[Records contained in a dataset]
========================================================================

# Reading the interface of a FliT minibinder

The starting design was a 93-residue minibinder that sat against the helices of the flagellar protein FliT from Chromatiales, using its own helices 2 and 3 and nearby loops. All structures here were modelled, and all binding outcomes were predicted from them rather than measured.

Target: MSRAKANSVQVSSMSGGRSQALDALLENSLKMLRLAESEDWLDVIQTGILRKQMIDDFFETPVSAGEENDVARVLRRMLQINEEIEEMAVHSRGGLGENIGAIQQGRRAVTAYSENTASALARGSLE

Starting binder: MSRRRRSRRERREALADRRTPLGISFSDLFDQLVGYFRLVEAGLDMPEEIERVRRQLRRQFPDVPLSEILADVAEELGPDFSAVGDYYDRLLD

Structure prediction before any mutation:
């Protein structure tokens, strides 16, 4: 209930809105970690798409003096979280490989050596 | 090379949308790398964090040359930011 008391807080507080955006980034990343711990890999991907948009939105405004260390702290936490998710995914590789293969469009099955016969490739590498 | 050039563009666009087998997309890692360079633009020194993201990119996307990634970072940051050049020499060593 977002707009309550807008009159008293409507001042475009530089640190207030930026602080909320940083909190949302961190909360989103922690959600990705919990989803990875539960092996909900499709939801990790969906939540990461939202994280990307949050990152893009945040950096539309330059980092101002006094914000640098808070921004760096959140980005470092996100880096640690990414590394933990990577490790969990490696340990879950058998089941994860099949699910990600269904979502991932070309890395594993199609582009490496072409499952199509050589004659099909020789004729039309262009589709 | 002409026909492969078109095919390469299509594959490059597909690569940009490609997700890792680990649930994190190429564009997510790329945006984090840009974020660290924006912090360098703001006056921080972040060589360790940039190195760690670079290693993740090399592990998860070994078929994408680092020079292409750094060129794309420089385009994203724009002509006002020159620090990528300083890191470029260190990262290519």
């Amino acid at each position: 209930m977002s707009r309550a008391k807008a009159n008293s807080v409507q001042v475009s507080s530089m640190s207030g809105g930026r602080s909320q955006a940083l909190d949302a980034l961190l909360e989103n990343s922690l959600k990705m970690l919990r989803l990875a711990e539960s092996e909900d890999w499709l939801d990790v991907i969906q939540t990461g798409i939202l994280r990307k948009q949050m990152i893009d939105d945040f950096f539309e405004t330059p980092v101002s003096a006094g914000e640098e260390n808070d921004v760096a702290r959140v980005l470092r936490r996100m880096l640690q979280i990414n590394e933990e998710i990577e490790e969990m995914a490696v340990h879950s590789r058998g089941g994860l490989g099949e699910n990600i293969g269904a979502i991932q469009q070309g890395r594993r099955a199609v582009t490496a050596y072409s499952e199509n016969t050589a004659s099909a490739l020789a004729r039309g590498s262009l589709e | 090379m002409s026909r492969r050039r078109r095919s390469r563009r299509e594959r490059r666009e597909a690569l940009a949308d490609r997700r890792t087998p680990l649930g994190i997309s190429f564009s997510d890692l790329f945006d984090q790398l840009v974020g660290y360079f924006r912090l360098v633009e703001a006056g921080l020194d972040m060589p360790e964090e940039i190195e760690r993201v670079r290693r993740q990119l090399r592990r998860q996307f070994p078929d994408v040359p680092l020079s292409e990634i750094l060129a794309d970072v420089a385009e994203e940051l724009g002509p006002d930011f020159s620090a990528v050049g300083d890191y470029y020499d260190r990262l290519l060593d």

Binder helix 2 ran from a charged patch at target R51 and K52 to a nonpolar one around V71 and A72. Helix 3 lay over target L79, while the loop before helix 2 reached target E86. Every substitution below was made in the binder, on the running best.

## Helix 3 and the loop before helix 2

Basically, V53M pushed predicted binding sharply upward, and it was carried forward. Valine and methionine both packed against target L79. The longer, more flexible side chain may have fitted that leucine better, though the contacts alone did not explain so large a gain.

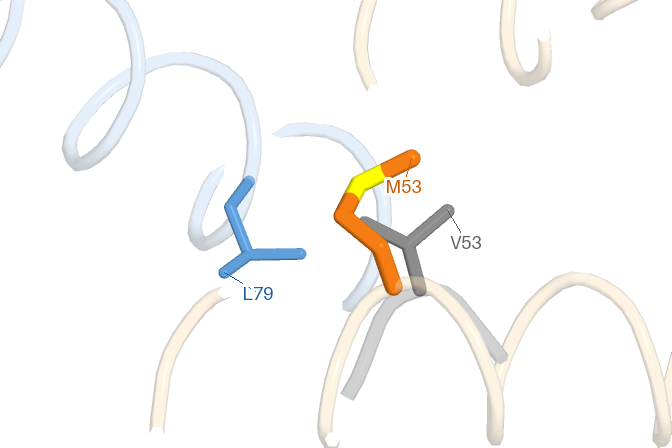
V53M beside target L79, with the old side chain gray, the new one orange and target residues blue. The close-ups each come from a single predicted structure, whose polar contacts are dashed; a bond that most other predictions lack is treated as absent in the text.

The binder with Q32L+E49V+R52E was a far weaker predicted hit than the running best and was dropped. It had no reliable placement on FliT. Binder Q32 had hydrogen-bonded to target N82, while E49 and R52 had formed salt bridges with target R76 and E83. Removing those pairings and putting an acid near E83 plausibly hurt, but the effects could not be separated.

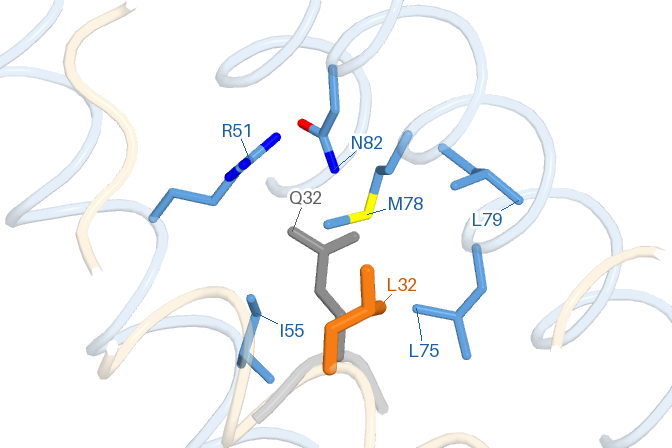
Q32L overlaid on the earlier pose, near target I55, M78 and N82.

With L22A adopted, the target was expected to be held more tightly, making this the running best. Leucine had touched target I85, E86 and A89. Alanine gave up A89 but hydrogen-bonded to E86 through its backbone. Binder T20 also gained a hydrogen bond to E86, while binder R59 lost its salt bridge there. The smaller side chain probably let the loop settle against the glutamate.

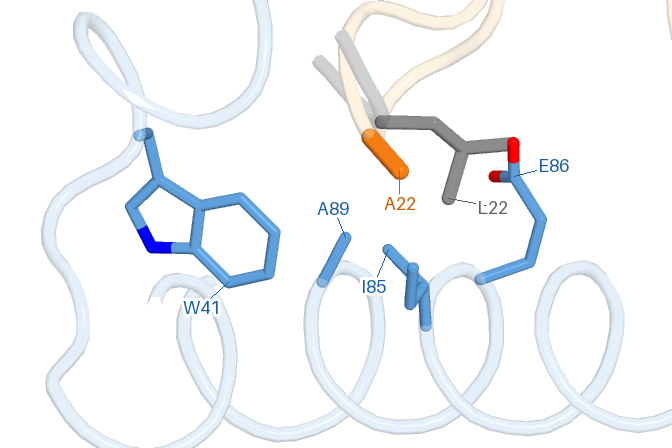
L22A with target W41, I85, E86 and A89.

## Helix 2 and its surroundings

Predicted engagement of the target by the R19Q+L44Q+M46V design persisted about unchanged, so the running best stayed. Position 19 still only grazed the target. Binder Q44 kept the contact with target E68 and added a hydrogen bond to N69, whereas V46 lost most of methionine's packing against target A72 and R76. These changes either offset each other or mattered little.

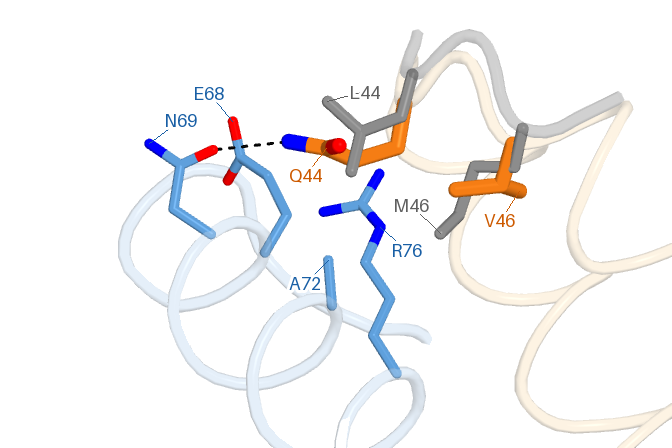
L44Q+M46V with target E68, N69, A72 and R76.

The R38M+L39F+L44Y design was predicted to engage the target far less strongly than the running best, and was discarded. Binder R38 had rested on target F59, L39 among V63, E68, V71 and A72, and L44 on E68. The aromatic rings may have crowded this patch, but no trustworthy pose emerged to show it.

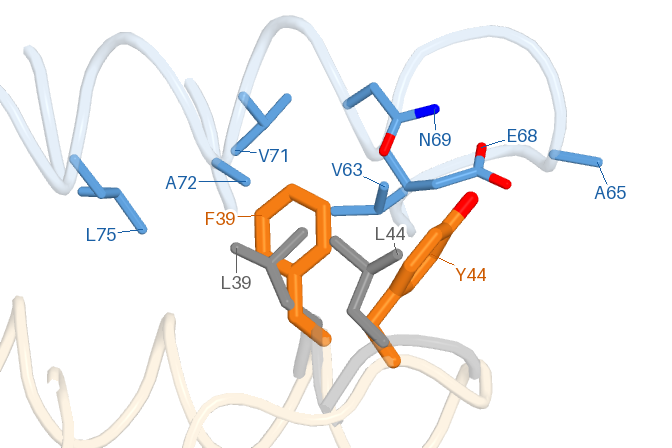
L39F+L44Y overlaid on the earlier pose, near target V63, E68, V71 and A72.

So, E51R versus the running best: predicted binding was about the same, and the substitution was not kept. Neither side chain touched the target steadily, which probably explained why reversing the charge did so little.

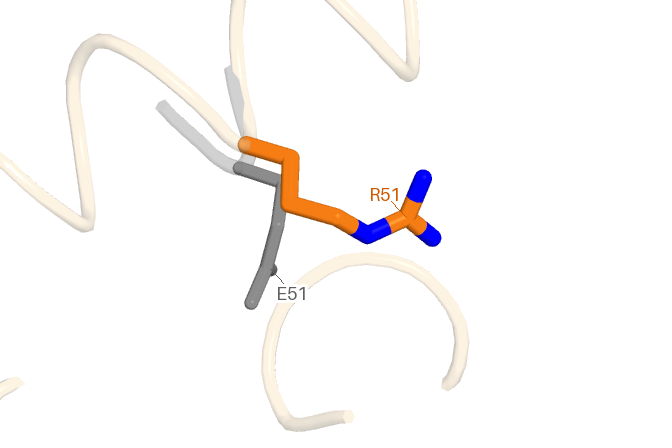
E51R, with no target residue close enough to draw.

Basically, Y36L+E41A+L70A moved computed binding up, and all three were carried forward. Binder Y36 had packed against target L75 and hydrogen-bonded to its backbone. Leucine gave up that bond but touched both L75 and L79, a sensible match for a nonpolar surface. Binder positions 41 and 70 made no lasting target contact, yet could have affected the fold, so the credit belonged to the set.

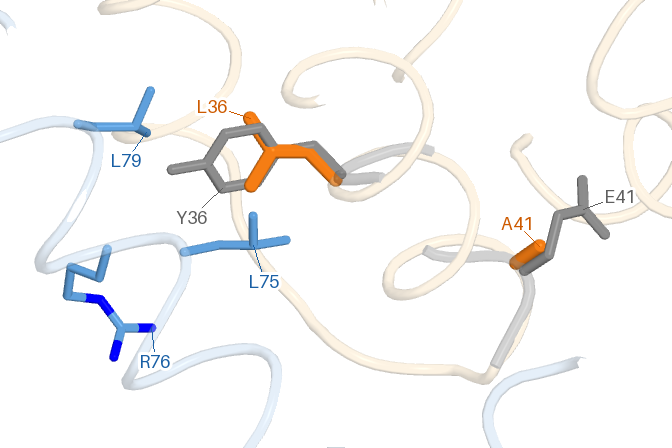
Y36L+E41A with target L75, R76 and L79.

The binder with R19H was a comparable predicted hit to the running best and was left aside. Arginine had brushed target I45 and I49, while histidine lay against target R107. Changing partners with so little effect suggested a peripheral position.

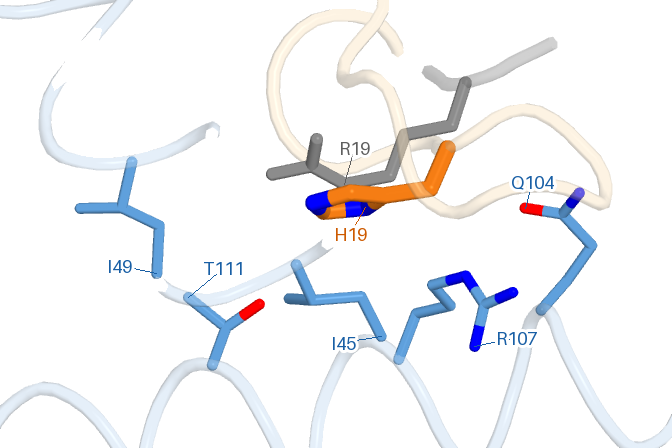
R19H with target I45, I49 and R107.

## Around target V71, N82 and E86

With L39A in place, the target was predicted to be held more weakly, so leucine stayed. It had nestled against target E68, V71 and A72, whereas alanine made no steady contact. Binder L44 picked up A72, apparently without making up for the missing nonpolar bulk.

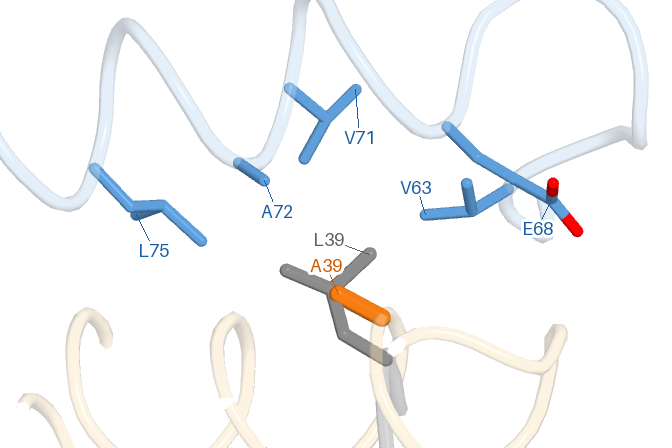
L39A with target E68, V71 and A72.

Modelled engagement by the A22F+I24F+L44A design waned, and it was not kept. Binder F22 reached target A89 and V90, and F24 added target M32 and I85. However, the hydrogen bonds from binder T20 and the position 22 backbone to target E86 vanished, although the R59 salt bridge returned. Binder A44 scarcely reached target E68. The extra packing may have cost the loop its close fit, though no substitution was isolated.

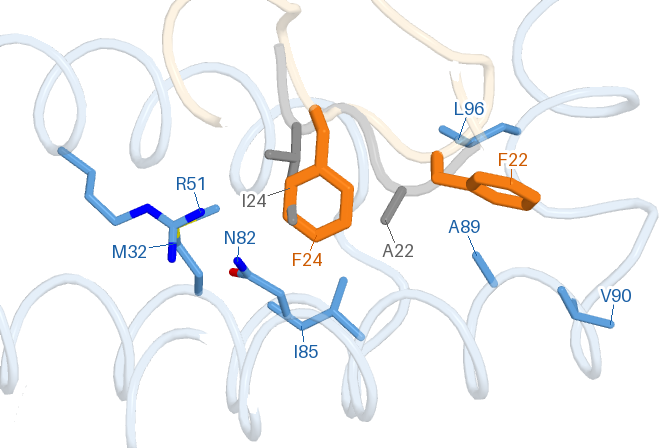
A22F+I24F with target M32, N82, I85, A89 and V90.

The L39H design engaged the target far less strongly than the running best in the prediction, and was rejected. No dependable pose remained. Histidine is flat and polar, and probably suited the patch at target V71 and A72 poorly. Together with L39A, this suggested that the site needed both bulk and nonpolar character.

========================================================================

TASK GOAL:
Since the copy must contain no pictures, return only the text of the records, exactly as it stands.

FINAL ANSWER:
# Reading the interface of a FliT minibinder

The starting design was a 93-residue minibinder that sat against the helices of the flagellar protein FliT from Chromatiales, using its own helices 2 and 3 and nearby loops. All structures here were modelled, and all binding outcomes were predicted from them rather than measured.

Target: MSRAKANSVQVSSMSGGRSQALDALLENSLKMLRLAESEDWLDVIQTGILRKQMIDDFFETPVSAGEENDVARVLRRMLQINEEIEEMAVHSRGGLGENIGAIQQGRRAVTAYSENTASALARGSLE

Starting binder: MSRRRRSRRERREALADRRTPLGISFSDLFDQLVGYFRLVEAGLDMPEEIERVRRQLRRQFPDVPLSEILADVAEELGPDFSAVGDYYDRLLD

Structure prediction before any mutation:
């Protein structure tokens, strides 16, 4: 209930809105970690798409003096979280490989050596 | 090379949308790398964090040359930011 008391807080507080955006980034990343711990890999991907948009939105405004260390702290936490998710995914590789293969469009099955016969490739590498 | 050039563009666009087998997309890692360079633009020194993201990119996307990634970072940051050049020499060593 977002707009309550807008009159008293409507001042475009530089640190207030930026602080909320940083909190949302961190909360989103922690959600990705919990989803990875539960092996909900499709939801990790969906939540990461939202994280990307949050990152893009945040950096539309330059980092101002006094914000640098808070921004760096959140980005470092996100880096640690990414590394933990990577490790969990490696340990879950058998089941994860099949699910990600269904979502991932070309890395594993199609582009490496072409499952199509050589004659099909020789004729039309262009589709 | 002409026909492969078109095919390469299509594959490059597909690569940009490609997700890792680990649930994190190429564009997510790329945006984090840009974020660290924006912090360098703001006056921080972040060589360790940039190195760690670079290693993740090399592990998860070994078929994408680092020079292409750094060129794309420089385009994203724009002509006002020159620090990528300083890191470029260190990262290519």
């Amino acid at each position: 209930m977002s707009r309550a008391k807008a009159n008293s807080v409507q001042v475009s507080s530089m640190s207030g809105g930026r602080s909320q955006a940083l909190d949302a980034l961190l909360e989103n990343s922690l959600k990705m970690l919990r989803l990875a711990e539960s092996e909900d890999w499709l939801d990790v991907i969906q939540t990461g798409i939202l994280r990307k948009q949050m990152i893009d939105d945040f950096f539309e405004t330059p980092v101002s003096a006094g914000e640098e260390n808070d921004v760096a702290r959140v980005l470092r936490r996100m880096l640690q979280i990414n590394e933990e998710i990577e490790e969990m995914a490696v340990h879950s590789r058998g089941g994860l490989g099949e699910n990600i293969g269904a979502i991932q469009q070309g890395r594993r099955a199609v582009t490496a050596y072409s499952e199509n016969t050589a004659s099909a490739l020789a004729r039309g590498s262009l589709e | 090379m002409s026909r492969r050039r078109r095919s390469r563009r299509e594959r490059r666009e597909a690569l940009a949308d490609r997700r890792t087998p680990l649930g994190i997309s190429f564009s997510d890692l790329f945006d984090q790398l840009v974020g660290y360079f924006r912090l360098v633009e703001a006056g921080l020194d972040m060589p360790e964090e940039i190195e760690r993201v670079r290693r993740q990119l090399r592990r998860q996307f070994p078929d994408v040359p680092l020079s292409e990634i750094l060129a794309d970072v420089a385009e994203e940051l724009g002509p006002d930011f020159s620090a990528v050049g300083d890191y470029y020499d260190r990262l290519l060593d």

Binder helix 2 ran from a charged patch at target R51 and K52 to a nonpolar one around V71 and A72. Helix 3 lay over target L79, while the loop before helix 2 reached target E86. Every substitution below was made in the binder, on the running best.

## Helix 3 and the loop before helix 2

Basically, V53M pushed predicted binding sharply upward, and it was carried forward. Valine and methionine both packed against target L79. The longer, more flexible side chain may have fitted that leucine better, though the contacts alone did not explain so large a gain.

V53M beside target L79, with the old side chain gray, the new one orange and target residues blue. The close-ups each come from a single predicted structure, whose polar contacts are dashed; a bond that most other predictions lack is treated as absent in the text.

The binder with Q32L+E49V+R52E was a far weaker predicted hit than the running best and was dropped. It had no reliable placement on FliT. Binder Q32 had hydrogen-bonded to target N82, while E49 and R52 had formed salt bridges with target R76 and E83. Removing those pairings and putting an acid near E83 plausibly hurt, but the effects could not be separated.

Q32L overlaid on the earlier pose, near target I55, M78 and N82.

With L22A adopted, the target was expected to be held more tightly, making this the running best. Leucine had touched target I85, E86 and A89. Alanine gave up A89 but hydrogen-bonded to E86 through its backbone. Binder T20 also gained a hydrogen bond to E86, while binder R59 lost its salt bridge there. The smaller side chain probably let the loop settle against the glutamate.

L22A with target W41, I85, E86 and A89.

## Helix 2 and its surroundings

Predicted engagement of the target by the R19Q+L44Q+M46V design persisted about unchanged, so the running best stayed. Position 19 still only grazed the target. Binder Q44 kept the contact with target E68 and added a hydrogen bond to N69, whereas V46 lost most of methionine's packing against target A72 and R76. These changes either offset each other or mattered little.

L44Q+M46V with target E68, N69, A72 and R76.

The R38M+L39F+L44Y design was predicted to engage the target far less strongly than the running best, and was discarded. Binder R38 had rested on target F59, L39 among V63, E68, V71 and A72, and L44 on E68. The aromatic rings may have crowded this patch, but no trustworthy pose emerged to show it.

L39F+L44Y overlaid on the earlier pose, near target V63, E68, V71 and A72.

So, E51R versus the running best: predicted binding was about the same, and the substitution was not kept. Neither side chain touched the target steadily, which probably explained why reversing the charge did so little.

E51R, with no target residue close enough to draw.

Basically, Y36L+E41A+L70A moved computed binding up, and all three were carried forward. Binder Y36 had packed against target L75 and hydrogen-bonded to its backbone. Leucine gave up that bond but touched both L75 and L79, a sensible match for a nonpolar surface. Binder positions 41 and 70 made no lasting target contact, yet could have affected the fold, so the credit belonged to the set.

Y36L+E41A with target L75, R76 and L79.

The binder with R19H was a comparable predicted hit to the running best and was left aside. Arginine had brushed target I45 and I49, while histidine lay against target R107. Changing partners with so little effect suggested a peripheral position.

R19H with target I45, I49 and R107.

## Around target V71, N82 and E86

With L39A in place, the target was predicted to be held more weakly, so leucine stayed. It had nestled against target E68, V71 and A72, whereas alanine made no steady contact. Binder L44 picked up A72, apparently without making up for the missing nonpolar bulk.

L39A with target E68, V71 and A72.

Modelled engagement by the A22F+I24F+L44A design waned, and it was not kept. Binder F22 reached target A89 and V90, and F24 added target M32 and I85. However, the hydrogen bonds from binder T20 and the position 22 backbone to target E86 vanished, although the R59 salt bridge returned. Binder A44 scarcely reached target E68. The extra packing may have cost the loop its close fit, though no substitution was isolated.

A22F+I24F with target M32, N82, I85, A89 and V90.

The L39H design engaged the target far less strongly than the running best in the prediction, and was rejected. No dependable pose remained. Histidine is flat and polar, and probably suited the patch at target V71 and A72 poorly. Together with L39A, this suggested that the site needed both bulk and nonpolar character.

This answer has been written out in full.